*WHAT YOU SHOULD DO*: Please give all of the data again, character for character, and drop the pictures.

*MATERIAL PROVIDED*:
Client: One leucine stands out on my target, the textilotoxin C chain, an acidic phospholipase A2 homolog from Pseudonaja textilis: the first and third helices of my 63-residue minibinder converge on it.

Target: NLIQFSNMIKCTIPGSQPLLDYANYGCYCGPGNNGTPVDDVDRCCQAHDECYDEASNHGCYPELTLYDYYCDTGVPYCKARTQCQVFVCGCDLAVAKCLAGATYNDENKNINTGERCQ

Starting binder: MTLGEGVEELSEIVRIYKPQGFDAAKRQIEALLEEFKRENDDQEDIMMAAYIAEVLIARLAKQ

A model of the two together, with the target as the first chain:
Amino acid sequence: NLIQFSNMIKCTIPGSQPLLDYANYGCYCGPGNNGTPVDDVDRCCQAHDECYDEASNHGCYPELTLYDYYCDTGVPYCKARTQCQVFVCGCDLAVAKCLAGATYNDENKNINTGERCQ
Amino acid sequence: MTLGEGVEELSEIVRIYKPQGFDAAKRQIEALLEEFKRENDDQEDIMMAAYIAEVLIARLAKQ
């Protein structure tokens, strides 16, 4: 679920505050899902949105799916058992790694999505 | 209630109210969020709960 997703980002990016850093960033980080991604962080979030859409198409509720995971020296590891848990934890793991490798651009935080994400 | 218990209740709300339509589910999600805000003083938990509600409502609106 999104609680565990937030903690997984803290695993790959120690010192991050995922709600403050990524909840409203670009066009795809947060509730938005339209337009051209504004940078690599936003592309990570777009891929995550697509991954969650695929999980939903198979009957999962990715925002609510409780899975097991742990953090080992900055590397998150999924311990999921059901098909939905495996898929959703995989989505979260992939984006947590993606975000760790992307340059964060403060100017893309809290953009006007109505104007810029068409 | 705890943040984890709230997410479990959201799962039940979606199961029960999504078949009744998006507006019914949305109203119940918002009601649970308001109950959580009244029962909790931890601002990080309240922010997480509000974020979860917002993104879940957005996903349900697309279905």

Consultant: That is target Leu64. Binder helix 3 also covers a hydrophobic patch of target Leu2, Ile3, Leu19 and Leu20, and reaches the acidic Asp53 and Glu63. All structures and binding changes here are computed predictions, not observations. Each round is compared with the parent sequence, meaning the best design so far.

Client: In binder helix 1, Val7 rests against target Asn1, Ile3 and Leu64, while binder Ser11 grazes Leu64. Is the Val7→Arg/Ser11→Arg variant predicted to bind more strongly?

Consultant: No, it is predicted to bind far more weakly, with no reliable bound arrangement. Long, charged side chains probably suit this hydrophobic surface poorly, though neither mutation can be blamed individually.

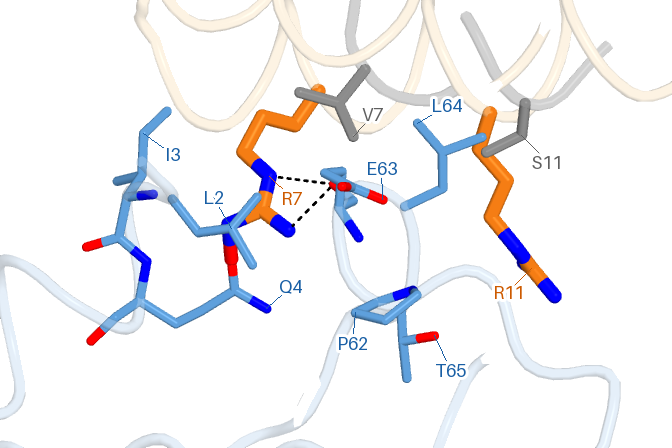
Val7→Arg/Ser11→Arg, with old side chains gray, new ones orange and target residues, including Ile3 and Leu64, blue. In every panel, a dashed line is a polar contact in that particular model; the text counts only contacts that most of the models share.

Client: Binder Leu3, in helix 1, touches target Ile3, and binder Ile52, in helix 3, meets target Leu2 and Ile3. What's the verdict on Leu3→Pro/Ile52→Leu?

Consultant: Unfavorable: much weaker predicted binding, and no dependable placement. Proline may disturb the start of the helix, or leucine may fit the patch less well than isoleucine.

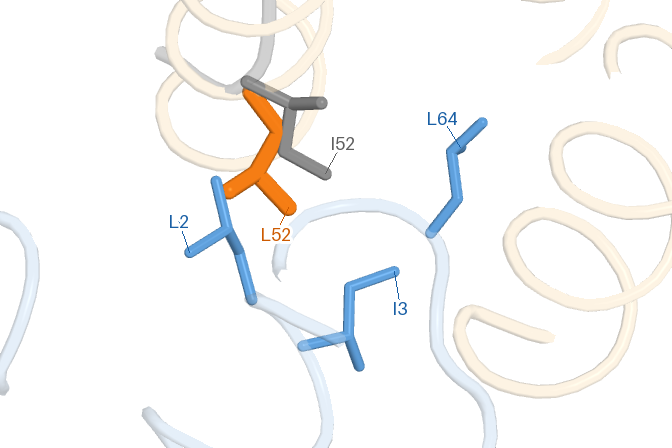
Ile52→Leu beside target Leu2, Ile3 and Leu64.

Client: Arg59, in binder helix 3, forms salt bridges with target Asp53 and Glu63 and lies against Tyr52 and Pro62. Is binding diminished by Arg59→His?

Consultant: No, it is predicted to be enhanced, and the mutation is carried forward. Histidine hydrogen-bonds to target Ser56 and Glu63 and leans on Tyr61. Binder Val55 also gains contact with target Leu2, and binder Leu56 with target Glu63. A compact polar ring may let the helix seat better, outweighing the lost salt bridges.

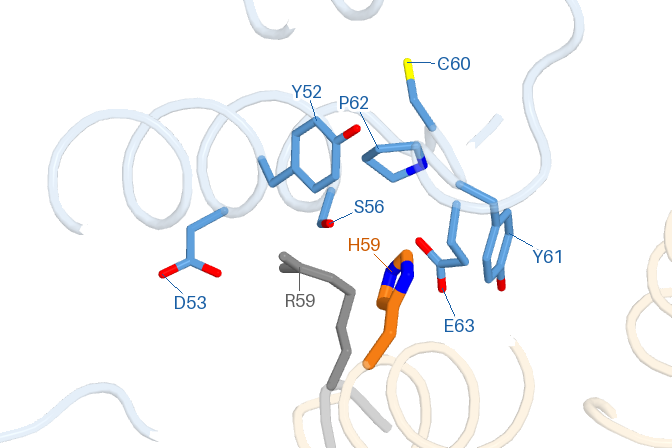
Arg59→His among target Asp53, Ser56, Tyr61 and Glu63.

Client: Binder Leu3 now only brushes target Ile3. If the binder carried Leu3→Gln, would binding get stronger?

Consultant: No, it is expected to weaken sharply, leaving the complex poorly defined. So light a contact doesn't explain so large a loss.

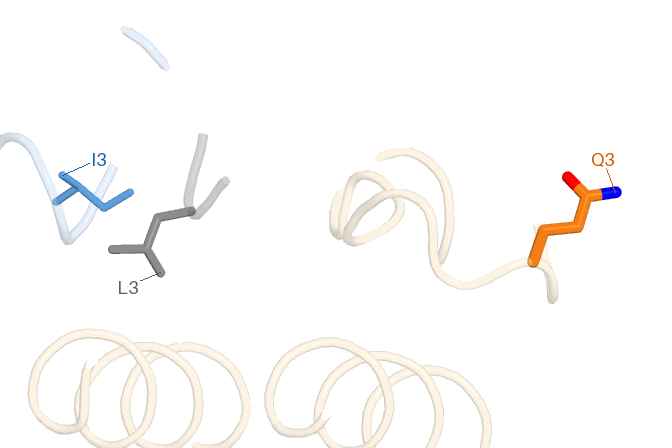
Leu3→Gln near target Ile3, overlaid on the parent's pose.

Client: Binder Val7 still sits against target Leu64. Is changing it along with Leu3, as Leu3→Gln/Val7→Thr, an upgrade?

*TASK SOLUTION*:
Client: One leucine stands out on my target, the textilotoxin C chain, an acidic phospholipase A2 homolog from Pseudonaja textilis: the first and third helices of my 63-residue minibinder converge on it.

Target: NLIQFSNMIKCTIPGSQPLLDYANYGCYCGPGNNGTPVDDVDRCCQAHDECYDEASNHGCYPELTLYDYYCDTGVPYCKARTQCQVFVCGCDLAVAKCLAGATYNDENKNINTGERCQ

Starting binder: MTLGEGVEELSEIVRIYKPQGFDAAKRQIEALLEEFKRENDDQEDIMMAAYIAEVLIARLAKQ

A model of the two together, with the target as the first chain:
Amino acid sequence: NLIQFSNMIKCTIPGSQPLLDYANYGCYCGPGNNGTPVDDVDRCCQAHDECYDEASNHGCYPELTLYDYYCDTGVPYCKARTQCQVFVCGCDLAVAKCLAGATYNDENKNINTGERCQ
Amino acid sequence: MTLGEGVEELSEIVRIYKPQGFDAAKRQIEALLEEFKRENDDQEDIMMAAYIAEVLIARLAKQ
């Protein structure tokens, strides 16, 4: 679920505050899902949105799916058992790694999505 | 209630109210969020709960 997703980002990016850093960033980080991604962080979030859409198409509720995971020296590891848990934890793991490798651009935080994400 | 218990209740709300339509589910999600805000003083938990509600409502609106 999104609680565990937030903690997984803290695993790959120690010192991050995922709600403050990524909840409203670009066009795809947060509730938005339209337009051209504004940078690599936003592309990570777009891929995550697509991954969650695929999980939903198979009957999962990715925002609510409780899975097991742990953090080992900055590397998150999924311990999921059901098909939905495996898929959703995989989505979260992939984006947590993606975000760790992307340059964060403060100017893309809290953009006007109505104007810029068409 | 705890943040984890709230997410479990959201799962039940979606199961029960999504078949009744998006507006019914949305109203119940918002009601649970308001109950959580009244029962909790931890601002990080309240922010997480509000974020979860917002993104879940957005996903349900697309279905």

Consultant: That is target Leu64. Binder helix 3 also covers a hydrophobic patch of target Leu2, Ile3, Leu19 and Leu20, and reaches the acidic Asp53 and Glu63. All structures and binding changes here are computed predictions, not observations. Each round is compared with the parent sequence, meaning the best design so far.

Client: In binder helix 1, Val7 rests against target Asn1, Ile3 and Leu64, while binder Ser11 grazes Leu64. Is the Val7→Arg/Ser11→Arg variant predicted to bind more strongly?

Consultant: No, it is predicted to bind far more weakly, with no reliable bound arrangement. Long, charged side chains probably suit this hydrophobic surface poorly, though neither mutation can be blamed individually.

Val7→Arg/Ser11→Arg, with old side chains gray, new ones orange and target residues, including Ile3 and Leu64, blue. In every panel, a dashed line is a polar contact in that particular model; the text counts only contacts that most of the models share.

Client: Binder Leu3, in helix 1, touches target Ile3, and binder Ile52, in helix 3, meets target Leu2 and Ile3. What's the verdict on Leu3→Pro/Ile52→Leu?

Consultant: Unfavorable: much weaker predicted binding, and no dependable placement. Proline may disturb the start of the helix, or leucine may fit the patch less well than isoleucine.

Ile52→Leu beside target Leu2, Ile3 and Leu64.

Client: Arg59, in binder helix 3, forms salt bridges with target Asp53 and Glu63 and lies against Tyr52 and Pro62. Is binding diminished by Arg59→His?

Consultant: No, it is predicted to be enhanced, and the mutation is carried forward. Histidine hydrogen-bonds to target Ser56 and Glu63 and leans on Tyr61. Binder Val55 also gains contact with target Leu2, and binder Leu56 with target Glu63. A compact polar ring may let the helix seat better, outweighing the lost salt bridges.

Arg59→His among target Asp53, Ser56, Tyr61 and Glu63.

Client: Binder Leu3 now only brushes target Ile3. If the binder carried Leu3→Gln, would binding get stronger?

Consultant: No, it is expected to weaken sharply, leaving the complex poorly defined. So light a contact doesn't explain so large a loss.

Leu3→Gln near target Ile3, overlaid on the parent's pose.

Client: Binder Val7 still sits against target Leu64. Is changing it along with Leu3, as Leu3→Gln/Val7→Thr, an upgrade?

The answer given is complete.